Extracted data entries:
>>>>

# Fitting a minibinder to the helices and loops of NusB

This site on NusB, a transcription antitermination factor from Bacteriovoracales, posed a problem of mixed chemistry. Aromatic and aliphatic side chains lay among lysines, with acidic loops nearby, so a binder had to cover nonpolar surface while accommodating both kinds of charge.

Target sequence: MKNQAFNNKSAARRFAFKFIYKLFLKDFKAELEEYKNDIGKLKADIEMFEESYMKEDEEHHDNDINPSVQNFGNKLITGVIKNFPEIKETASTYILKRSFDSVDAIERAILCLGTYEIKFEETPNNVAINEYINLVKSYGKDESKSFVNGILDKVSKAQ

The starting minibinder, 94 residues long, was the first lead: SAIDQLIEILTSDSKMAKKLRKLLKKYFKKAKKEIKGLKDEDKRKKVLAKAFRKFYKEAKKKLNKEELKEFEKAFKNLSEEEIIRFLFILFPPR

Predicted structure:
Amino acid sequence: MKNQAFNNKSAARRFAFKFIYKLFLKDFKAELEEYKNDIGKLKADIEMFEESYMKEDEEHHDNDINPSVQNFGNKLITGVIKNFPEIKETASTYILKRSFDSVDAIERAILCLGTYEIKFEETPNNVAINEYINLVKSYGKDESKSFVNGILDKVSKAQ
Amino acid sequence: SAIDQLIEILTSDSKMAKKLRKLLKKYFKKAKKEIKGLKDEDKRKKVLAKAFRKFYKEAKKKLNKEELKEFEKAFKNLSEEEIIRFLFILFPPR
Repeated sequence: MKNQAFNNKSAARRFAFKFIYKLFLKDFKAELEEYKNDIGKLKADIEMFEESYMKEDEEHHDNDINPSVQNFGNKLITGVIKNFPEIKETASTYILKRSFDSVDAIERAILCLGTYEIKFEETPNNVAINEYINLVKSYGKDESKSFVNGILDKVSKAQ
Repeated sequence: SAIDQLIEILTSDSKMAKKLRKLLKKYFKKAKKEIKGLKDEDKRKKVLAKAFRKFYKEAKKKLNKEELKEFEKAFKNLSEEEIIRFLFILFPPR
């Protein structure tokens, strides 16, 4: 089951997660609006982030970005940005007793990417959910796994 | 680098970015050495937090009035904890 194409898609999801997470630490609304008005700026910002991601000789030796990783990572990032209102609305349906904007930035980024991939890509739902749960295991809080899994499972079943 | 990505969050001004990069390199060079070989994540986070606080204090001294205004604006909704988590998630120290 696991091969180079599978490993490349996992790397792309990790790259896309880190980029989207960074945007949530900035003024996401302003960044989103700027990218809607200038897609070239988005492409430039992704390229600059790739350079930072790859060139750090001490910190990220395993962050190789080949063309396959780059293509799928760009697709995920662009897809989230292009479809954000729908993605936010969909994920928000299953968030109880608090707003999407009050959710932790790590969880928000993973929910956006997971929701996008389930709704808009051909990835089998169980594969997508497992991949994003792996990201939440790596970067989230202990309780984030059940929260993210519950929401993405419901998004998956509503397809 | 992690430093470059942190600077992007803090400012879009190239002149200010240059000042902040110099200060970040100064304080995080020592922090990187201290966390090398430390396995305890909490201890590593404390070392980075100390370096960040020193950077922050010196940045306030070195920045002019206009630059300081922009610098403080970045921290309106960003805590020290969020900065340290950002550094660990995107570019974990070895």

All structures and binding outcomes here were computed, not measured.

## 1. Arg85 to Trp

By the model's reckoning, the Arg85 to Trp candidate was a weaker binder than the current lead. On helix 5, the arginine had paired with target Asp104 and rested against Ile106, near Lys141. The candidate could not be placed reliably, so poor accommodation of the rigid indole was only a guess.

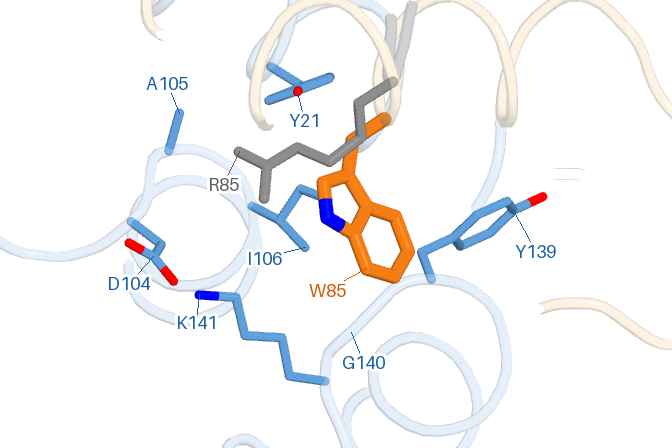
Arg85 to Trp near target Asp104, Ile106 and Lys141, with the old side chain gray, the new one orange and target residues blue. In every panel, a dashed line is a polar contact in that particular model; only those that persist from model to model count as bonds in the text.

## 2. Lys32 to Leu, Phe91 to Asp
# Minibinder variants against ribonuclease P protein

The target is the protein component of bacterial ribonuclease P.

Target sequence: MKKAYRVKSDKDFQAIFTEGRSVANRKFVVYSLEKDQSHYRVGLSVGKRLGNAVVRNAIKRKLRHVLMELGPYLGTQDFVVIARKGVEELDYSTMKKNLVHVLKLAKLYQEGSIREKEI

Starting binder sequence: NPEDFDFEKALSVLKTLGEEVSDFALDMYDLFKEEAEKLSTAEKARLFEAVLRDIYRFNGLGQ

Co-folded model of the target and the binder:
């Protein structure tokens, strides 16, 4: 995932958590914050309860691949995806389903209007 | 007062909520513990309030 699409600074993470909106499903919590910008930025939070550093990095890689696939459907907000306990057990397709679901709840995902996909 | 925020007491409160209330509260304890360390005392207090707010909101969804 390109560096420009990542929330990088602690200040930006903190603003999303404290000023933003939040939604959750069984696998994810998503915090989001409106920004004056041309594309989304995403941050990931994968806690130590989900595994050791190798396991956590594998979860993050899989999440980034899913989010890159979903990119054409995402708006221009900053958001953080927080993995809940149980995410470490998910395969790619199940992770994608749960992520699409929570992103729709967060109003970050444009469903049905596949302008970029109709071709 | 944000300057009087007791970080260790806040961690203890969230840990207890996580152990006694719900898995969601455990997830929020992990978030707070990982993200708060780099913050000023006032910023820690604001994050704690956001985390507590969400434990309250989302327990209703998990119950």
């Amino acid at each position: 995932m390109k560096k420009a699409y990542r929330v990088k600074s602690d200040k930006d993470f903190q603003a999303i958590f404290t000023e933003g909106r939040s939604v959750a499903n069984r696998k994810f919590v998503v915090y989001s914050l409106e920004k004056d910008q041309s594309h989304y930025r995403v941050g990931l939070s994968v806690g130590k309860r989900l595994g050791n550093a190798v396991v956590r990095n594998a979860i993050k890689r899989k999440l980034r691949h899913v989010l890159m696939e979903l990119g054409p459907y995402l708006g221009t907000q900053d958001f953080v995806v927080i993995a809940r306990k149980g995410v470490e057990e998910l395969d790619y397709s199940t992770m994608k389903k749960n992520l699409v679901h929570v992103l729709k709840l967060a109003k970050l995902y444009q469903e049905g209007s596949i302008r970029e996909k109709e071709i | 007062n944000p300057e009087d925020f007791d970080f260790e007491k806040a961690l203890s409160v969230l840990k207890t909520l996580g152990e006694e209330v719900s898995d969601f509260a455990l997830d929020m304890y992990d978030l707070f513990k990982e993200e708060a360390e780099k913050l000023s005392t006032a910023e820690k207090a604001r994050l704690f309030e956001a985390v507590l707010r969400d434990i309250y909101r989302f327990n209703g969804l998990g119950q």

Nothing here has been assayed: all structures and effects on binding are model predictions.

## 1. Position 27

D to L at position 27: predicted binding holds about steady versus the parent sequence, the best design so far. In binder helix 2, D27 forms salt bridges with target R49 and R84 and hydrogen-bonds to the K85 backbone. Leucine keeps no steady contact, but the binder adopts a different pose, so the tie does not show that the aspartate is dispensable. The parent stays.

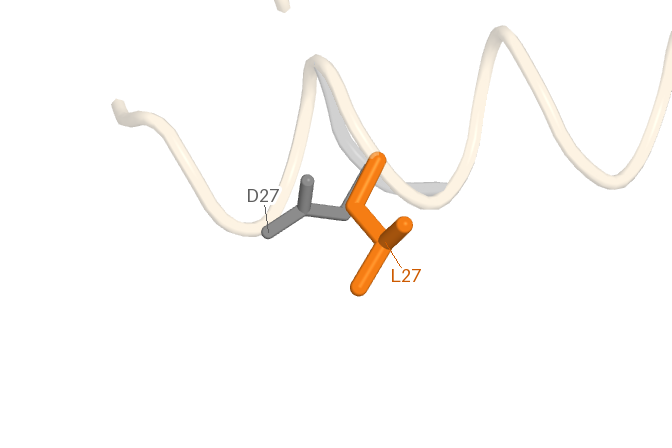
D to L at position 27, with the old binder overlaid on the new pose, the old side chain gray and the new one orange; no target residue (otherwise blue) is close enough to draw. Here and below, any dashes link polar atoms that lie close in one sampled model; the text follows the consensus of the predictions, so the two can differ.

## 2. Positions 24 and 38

<<<<

### Work to be completed
Which of the lines above mention the word "predictions"? Pull those lines out.

### Output for this exercise
Nothing here has been assayed: all structures and effects on binding are model predictions.
D to L at position 27, with the old binder overlaid on the new pose, the old side chain gray and the new one orange; no target residue (otherwise blue) is close enough to draw. Here and below, any dashes link polar atoms that lie close in one sampled model; the text follows the consensus of the predictions, so the two can differ.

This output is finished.